More than half Clinician under investigation Said they were exhausted because of documents and other administrative tasks.
More forward-thinking organizations have turned to artificial intelligence (AI) to reduce the documentation burden on clinicians. However, artificial intelligence—for now—has deficiencies, especially in the areas of primary care and emergency medicine, where the quality and level of detail of patient conversations and health information exchanges vary. Artificial intelligence does not yet have the ability to accurately replicate or provide the necessary contextual meaning or intent behind these conversations in more complex or multi-party clinical environments.
Better together
A more effective method is a hybrid solution, which still uses artificial intelligence but involves humans. The combination of artificial intelligence-driven automation tools and professionally trained virtual scribes becomes a dynamic duo that serves as an extension of the clinician’s nursing team. This is a more practical way to automate most of the content of medical records, while also supporting smarter customized content.
When artificial intelligence is used in conjunction with a virtual scribe, it can save clinicians nearly three hours of documentation and management tasks every day, while increasing productivity by up to 20%. According to a clinician’s survey, this combined solution can increase work and life satisfaction by 40%. One thing I hear over and over is that clinicians like to have more time for free and fluid conversations with patients. The result is to improve the operational efficiency of clinicians and practice levels, reduce the loss of doctors, and increase patient satisfaction. In many cases, clinicians are able to see more patients or receive more urgent referrals.

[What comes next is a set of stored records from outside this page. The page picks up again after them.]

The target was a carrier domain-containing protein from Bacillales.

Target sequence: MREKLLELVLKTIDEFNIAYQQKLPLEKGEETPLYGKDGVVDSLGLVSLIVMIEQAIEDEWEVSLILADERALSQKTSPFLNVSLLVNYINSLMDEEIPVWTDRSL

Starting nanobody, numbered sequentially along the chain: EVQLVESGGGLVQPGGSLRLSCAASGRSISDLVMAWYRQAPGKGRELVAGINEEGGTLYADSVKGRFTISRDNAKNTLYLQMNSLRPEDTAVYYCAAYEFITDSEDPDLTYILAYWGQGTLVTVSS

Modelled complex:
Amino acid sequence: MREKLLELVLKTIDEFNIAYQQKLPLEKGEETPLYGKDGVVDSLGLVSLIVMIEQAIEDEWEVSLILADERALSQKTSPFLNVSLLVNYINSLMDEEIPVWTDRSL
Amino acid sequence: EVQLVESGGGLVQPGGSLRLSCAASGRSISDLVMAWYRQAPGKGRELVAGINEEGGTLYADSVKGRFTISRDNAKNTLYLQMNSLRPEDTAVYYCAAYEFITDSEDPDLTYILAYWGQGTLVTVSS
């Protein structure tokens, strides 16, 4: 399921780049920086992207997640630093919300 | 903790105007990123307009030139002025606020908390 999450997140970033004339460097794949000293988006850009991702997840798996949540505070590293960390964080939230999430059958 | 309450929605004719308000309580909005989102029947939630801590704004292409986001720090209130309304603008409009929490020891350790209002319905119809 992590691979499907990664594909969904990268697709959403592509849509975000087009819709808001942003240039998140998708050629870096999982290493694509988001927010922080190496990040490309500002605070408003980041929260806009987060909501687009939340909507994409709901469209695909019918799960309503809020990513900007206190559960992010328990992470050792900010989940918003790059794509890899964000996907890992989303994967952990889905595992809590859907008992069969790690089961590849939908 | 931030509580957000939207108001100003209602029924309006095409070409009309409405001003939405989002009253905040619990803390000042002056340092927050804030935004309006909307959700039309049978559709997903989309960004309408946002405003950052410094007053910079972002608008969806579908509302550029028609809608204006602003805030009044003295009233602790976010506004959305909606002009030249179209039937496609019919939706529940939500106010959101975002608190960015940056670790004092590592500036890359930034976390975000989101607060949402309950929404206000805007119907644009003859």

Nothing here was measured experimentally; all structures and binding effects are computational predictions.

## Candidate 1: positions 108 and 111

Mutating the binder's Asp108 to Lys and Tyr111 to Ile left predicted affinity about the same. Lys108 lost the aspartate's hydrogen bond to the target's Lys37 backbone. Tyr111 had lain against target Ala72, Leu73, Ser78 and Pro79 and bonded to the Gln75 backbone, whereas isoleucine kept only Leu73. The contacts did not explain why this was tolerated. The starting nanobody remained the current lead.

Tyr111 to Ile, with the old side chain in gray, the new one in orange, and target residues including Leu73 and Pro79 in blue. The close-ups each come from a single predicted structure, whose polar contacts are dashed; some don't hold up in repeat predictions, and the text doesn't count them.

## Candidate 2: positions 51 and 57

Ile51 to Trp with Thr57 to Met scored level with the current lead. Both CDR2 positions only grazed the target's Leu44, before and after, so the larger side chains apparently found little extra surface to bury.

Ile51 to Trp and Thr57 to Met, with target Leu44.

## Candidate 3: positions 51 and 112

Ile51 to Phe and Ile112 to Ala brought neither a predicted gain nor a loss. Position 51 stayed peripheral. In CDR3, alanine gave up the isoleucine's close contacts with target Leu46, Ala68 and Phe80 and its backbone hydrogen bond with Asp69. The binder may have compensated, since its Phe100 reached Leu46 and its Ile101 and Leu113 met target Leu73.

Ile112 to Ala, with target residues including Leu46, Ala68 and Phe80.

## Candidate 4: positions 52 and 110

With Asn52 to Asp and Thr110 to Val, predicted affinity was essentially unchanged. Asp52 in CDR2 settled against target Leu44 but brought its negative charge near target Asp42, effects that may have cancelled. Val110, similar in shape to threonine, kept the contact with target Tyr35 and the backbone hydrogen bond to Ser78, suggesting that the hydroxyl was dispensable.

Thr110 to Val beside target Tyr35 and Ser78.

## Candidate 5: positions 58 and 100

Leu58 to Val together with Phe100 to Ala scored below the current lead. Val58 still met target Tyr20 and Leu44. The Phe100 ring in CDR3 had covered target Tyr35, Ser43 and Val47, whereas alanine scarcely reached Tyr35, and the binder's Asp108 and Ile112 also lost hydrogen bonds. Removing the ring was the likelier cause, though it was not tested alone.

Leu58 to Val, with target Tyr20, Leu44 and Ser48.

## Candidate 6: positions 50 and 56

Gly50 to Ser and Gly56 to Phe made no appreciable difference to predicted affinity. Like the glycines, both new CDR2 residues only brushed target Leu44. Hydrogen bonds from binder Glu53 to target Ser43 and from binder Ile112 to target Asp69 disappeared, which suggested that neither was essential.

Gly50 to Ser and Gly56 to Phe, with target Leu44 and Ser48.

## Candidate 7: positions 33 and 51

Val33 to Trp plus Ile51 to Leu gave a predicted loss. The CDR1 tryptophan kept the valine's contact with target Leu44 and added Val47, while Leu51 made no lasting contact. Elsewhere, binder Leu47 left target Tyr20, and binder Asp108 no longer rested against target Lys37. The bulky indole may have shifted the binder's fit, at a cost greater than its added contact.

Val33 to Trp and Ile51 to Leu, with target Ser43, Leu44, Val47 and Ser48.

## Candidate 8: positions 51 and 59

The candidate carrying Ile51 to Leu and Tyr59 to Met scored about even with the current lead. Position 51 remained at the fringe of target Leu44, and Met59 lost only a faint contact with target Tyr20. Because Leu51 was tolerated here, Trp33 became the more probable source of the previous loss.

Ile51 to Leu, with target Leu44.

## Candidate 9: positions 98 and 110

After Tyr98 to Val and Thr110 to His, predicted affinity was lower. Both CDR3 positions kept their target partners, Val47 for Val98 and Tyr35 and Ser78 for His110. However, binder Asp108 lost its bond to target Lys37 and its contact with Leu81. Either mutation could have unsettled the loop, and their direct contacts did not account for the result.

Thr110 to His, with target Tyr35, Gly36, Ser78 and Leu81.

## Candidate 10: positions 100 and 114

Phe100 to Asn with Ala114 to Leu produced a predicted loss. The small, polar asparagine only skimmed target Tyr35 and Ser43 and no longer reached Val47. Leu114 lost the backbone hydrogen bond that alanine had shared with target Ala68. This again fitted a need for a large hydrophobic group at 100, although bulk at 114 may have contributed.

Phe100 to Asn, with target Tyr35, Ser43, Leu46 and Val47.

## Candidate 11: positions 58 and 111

The benefits of using virtual scribes in conjunction with AI even go beyond document efficiency. Because artificial intelligence simplifies the entire documentation process, scribes can increase their influence by taking on additional tasks, such as drawing charts of backlogs and placing orders for things like tests, drugs, and laboratories. They can also help improve the efficiency of each patient visit by updating the doctor’s information before entering the examination room, allowing them to spend less time reviewing the patient’s medical history in the EHR so that they can immediately solve the problem at hand.
Better way
Every patient is different. Artificial intelligence and machine learning alone cannot capture and accurately record all the complex nuances that make up a patient’s health and unique situation. A hybrid solution involving humans is the best of both worlds and is the most effective way to capture clinical conversation today. The bottom line is a better patient experience and reduced clinician burnout.